Thank you so much for a very in-depth video on this, it’s the only thing that has been a concern on what is other wise a wonderful engine. Now I know how straight forward it is to fix I’m no longer dredging it happening, Thanks once again for the peace of mind 👍
Thanks for the video. I've just changed mine out using this and the Haynes manual as guidance. Definitely buy a clutch tool to get the main clutch nut off and re-tightened afterwards. Otherwise you risk bending your spokes if you put a bar through the rear wheel. Also make sure the spring plate on the outside of the clutch assembly finishes with a 2-3mm gap off the centre part once the 3 bolts are tightened, otherwise the clutch casing and cable tension will be completely wrong. The inner clutch assembly (final plate and clutch plate included) can sit wrong, resulting in the spring plate sitting flush to the central assembly. This is wrong and won't close up correctly. Take pictures of absolutely everything so that you can re-assemble to the same spec. Thanks again for taking the time to record this, it was a great help!

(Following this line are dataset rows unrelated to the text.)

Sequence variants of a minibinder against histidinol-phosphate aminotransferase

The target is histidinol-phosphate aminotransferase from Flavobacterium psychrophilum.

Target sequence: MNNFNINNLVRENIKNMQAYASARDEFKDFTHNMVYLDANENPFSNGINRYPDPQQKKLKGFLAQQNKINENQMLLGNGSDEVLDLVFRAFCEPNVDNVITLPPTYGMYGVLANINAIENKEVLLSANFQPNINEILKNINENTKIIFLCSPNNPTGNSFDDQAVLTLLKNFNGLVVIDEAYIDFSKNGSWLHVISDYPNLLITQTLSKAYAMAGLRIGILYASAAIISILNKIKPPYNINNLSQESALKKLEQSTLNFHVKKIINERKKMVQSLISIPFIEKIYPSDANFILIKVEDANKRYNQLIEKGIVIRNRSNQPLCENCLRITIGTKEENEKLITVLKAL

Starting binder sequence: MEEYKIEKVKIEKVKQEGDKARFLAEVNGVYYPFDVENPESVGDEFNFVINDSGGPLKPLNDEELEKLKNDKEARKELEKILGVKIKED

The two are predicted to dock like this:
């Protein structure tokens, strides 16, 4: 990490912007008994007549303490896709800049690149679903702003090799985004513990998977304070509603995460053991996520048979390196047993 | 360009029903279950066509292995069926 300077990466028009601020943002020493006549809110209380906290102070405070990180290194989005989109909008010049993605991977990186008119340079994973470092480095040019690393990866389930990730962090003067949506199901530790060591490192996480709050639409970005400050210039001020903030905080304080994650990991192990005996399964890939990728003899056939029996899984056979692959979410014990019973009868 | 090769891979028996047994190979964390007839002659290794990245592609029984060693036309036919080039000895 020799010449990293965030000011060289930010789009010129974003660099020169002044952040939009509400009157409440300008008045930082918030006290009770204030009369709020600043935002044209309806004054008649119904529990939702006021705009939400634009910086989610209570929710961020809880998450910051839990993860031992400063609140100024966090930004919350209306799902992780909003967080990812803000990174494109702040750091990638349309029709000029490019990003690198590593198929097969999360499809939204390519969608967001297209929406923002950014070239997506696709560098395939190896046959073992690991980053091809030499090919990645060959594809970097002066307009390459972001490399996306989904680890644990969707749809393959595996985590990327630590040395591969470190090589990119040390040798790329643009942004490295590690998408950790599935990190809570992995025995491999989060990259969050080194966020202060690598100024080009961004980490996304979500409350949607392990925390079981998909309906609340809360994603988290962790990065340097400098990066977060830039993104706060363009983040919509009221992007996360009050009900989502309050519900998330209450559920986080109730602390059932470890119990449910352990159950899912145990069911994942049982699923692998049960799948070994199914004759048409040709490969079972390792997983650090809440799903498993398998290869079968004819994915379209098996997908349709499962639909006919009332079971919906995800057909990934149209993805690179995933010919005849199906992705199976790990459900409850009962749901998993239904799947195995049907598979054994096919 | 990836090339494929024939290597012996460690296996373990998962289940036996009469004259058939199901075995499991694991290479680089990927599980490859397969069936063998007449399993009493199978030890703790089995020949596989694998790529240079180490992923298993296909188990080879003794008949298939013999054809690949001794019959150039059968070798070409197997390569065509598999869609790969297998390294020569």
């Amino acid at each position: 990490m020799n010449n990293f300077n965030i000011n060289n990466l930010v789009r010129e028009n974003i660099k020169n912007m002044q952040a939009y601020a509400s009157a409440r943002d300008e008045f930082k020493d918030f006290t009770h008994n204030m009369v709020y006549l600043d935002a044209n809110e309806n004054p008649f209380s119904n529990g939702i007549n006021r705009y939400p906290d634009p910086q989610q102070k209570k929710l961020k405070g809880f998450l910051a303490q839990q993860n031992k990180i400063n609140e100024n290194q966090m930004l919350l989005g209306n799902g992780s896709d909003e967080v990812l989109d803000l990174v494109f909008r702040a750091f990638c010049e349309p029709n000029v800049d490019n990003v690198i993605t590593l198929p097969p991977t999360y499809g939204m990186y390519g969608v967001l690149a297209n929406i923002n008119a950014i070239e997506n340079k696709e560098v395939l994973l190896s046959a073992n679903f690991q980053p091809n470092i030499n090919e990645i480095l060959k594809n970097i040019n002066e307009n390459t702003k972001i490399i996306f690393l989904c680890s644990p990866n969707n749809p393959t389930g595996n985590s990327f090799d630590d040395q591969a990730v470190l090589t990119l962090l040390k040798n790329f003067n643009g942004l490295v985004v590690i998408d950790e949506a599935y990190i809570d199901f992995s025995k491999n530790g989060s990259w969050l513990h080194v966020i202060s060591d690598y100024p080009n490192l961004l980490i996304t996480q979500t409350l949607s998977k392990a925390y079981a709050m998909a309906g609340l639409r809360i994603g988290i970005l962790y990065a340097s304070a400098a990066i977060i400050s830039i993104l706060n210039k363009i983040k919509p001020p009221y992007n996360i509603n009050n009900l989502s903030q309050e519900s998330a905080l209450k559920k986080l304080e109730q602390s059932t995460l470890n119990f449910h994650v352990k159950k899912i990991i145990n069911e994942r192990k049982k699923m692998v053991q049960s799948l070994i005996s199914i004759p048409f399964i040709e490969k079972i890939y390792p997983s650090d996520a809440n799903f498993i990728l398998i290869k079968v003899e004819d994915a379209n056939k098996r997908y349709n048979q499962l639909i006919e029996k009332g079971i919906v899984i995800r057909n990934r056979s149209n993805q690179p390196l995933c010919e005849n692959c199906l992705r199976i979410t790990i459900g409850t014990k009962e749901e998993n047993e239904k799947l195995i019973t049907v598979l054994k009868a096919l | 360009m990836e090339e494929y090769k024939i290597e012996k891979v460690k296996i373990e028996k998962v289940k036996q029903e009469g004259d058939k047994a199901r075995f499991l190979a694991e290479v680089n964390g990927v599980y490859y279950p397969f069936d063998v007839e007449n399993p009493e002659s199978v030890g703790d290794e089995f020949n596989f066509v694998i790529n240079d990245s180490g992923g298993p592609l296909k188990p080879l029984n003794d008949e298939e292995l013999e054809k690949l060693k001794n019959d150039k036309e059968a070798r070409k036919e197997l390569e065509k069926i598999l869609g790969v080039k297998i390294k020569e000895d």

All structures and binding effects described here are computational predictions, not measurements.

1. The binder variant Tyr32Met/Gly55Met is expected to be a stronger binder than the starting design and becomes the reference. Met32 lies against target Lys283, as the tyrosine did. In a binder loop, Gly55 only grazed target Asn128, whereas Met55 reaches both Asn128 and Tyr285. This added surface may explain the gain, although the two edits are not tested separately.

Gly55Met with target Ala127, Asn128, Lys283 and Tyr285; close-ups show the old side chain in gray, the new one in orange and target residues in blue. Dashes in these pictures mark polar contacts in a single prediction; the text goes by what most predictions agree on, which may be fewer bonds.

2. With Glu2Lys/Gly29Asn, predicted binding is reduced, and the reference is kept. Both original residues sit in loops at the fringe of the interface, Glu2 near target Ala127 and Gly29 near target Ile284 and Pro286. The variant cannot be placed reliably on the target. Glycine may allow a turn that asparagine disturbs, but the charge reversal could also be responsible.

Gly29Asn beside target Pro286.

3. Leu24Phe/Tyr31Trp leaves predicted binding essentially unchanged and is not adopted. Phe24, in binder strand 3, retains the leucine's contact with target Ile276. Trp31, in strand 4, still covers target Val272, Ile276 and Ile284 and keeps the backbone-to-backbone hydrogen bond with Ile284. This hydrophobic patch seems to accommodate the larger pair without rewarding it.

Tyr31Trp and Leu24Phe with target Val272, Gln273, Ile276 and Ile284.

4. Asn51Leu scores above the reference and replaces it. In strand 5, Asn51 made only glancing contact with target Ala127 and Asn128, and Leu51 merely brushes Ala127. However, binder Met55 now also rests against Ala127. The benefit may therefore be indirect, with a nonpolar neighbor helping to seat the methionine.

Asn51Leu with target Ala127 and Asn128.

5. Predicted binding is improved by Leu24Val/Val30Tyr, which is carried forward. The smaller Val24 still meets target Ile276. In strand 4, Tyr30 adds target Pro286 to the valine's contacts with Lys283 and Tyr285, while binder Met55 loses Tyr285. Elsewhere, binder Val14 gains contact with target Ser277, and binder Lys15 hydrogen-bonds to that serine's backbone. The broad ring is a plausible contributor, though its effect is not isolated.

Can you recommend a Clutch tool, please? I'll be doing this on my own as I accidentally dropped my Bonnie on her left side, and I've not even done an oil change. So I'm having to learn everything as I go pretty much.
I wish you had done a video on the putting the cover back on. I snapped the rod inside the cover because I had it turned around and not engaging the pin rod head. Finally got a new one 2 2weeks later and I'm having a hell of a time getting that to lock in properly and when I think it does the clutch cable clip( stick out from the rod outside the cover) has too much play. Normally I wrestle trying to get the clutch cable head back in the slot but now it just seems to be too much cable. So I know something"s not right. ARGHHHHH"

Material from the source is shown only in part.